Mark Zandi, the chief economist for Moody’s Analytics, said the markets assumed all along that the committee would not find a compromise.

“I don’t think it will be much of a reaction,” Zandi told Fox’s Chris Wallace. “It’s all relative to expectations and investor expectations with regard to the committee are very, very low.”

But Zandi and several Capitol Hill aides said that a downgrade could materialize if Congress does not enact the sequestered cuts as planned. They also pointed to more economic hurdles for Washington when emergency unemployment benefits and the current 2-percent payroll tax holiday for working Americans expire at the end of 2011. Twelve months later, Congress must also deal with a fix to the alternative minimum tax; a massive cut to Medicare payments to doctors; and the expiring Bush tax cuts.

It’s hard to imagine that Congress will find consensus on those issues when the politics of failure serve both parties more than the politics of compromise.

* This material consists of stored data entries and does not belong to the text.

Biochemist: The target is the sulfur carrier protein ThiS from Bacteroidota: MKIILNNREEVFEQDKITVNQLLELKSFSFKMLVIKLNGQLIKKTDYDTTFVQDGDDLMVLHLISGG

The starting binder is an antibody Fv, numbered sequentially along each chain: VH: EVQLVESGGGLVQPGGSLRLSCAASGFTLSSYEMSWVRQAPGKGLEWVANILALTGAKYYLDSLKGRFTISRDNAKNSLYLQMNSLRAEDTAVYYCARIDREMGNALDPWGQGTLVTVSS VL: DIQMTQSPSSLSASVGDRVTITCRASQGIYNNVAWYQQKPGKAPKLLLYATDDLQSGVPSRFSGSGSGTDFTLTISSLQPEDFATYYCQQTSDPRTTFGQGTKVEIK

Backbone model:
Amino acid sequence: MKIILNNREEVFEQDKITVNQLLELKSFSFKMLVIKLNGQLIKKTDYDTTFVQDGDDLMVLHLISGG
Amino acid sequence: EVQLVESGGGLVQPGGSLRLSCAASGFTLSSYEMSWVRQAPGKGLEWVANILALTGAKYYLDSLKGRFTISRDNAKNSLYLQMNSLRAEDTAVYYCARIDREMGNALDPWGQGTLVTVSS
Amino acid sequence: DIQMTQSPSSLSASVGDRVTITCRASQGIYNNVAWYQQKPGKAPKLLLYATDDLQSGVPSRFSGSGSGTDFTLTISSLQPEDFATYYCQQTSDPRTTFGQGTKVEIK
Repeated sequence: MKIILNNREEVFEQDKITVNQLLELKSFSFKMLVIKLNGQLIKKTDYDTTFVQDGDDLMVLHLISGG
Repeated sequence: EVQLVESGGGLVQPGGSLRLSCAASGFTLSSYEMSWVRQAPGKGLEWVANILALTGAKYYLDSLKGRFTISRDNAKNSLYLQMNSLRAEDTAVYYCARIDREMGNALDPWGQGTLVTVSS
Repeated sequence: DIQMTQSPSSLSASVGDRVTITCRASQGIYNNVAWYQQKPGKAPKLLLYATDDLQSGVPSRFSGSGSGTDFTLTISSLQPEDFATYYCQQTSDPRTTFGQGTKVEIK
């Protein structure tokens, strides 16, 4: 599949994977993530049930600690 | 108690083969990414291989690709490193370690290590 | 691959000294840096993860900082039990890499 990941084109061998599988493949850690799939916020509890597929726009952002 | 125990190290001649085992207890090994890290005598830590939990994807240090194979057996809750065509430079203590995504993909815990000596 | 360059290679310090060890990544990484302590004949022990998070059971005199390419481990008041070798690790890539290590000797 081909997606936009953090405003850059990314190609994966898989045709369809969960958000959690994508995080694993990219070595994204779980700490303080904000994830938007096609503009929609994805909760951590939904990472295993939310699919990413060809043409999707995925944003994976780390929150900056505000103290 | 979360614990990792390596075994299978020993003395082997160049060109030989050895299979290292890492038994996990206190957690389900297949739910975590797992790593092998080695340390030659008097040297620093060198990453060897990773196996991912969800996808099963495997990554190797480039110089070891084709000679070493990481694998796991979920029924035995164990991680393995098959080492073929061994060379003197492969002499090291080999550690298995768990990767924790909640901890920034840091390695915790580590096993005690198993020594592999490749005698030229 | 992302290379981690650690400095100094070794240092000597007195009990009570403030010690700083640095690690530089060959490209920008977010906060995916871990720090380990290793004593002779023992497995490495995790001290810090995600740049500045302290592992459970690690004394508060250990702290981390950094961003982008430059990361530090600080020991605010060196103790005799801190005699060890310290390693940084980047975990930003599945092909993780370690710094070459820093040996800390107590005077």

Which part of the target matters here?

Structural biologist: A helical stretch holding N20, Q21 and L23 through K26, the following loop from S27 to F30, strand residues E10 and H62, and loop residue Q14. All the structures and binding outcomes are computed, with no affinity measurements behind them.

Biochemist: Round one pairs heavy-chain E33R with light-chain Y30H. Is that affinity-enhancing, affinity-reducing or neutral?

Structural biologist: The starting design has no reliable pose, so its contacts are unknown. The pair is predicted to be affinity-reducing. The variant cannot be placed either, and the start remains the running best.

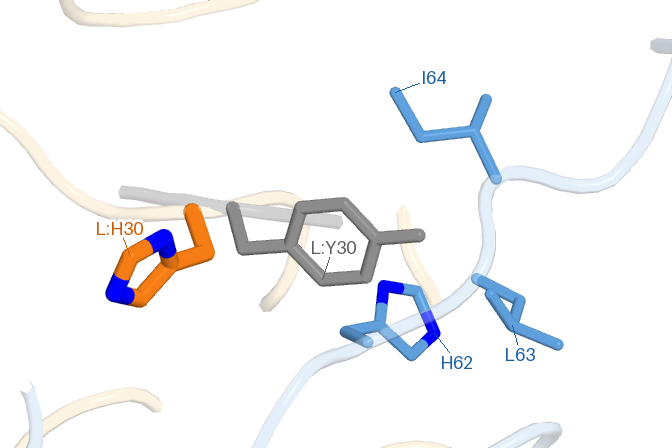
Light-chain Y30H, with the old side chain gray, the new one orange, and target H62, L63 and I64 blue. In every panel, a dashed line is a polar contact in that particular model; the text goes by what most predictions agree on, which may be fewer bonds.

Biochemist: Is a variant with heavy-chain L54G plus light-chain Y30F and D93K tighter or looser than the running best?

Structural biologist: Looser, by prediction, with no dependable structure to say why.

An internal poll for Democrats shows that voters are likely to blame Republicans more for the supercommittee’s demise than they’ll blame Democrats, while Republicans openly ask why they would negotiate away their most-favored tax cuts now, when they believe they are less than a year away from taking back the Senate and possibly the White House.

One hint of a possible path forward came from Democrat Joe Manchin, a recent addition to the Senate from West Virginia, who said on CBS’s Face the Nation that a group of more than 100 Democrats and Republicans is ready to step forward if the supercommittee admits defeat.

“We cannot accept failure,” Manchin said. “I don’t want to be a part of the generation that turned over the keys to the next generation with the country in worse shape.”

The supercommittee’s mandate to announce a plan for a congressional vote in time for its Wednesday deadline is Monday evening, a target no one in Washington has predicted it will meet.

“Reality,” said Hensarling, “is starting to overtake hope.”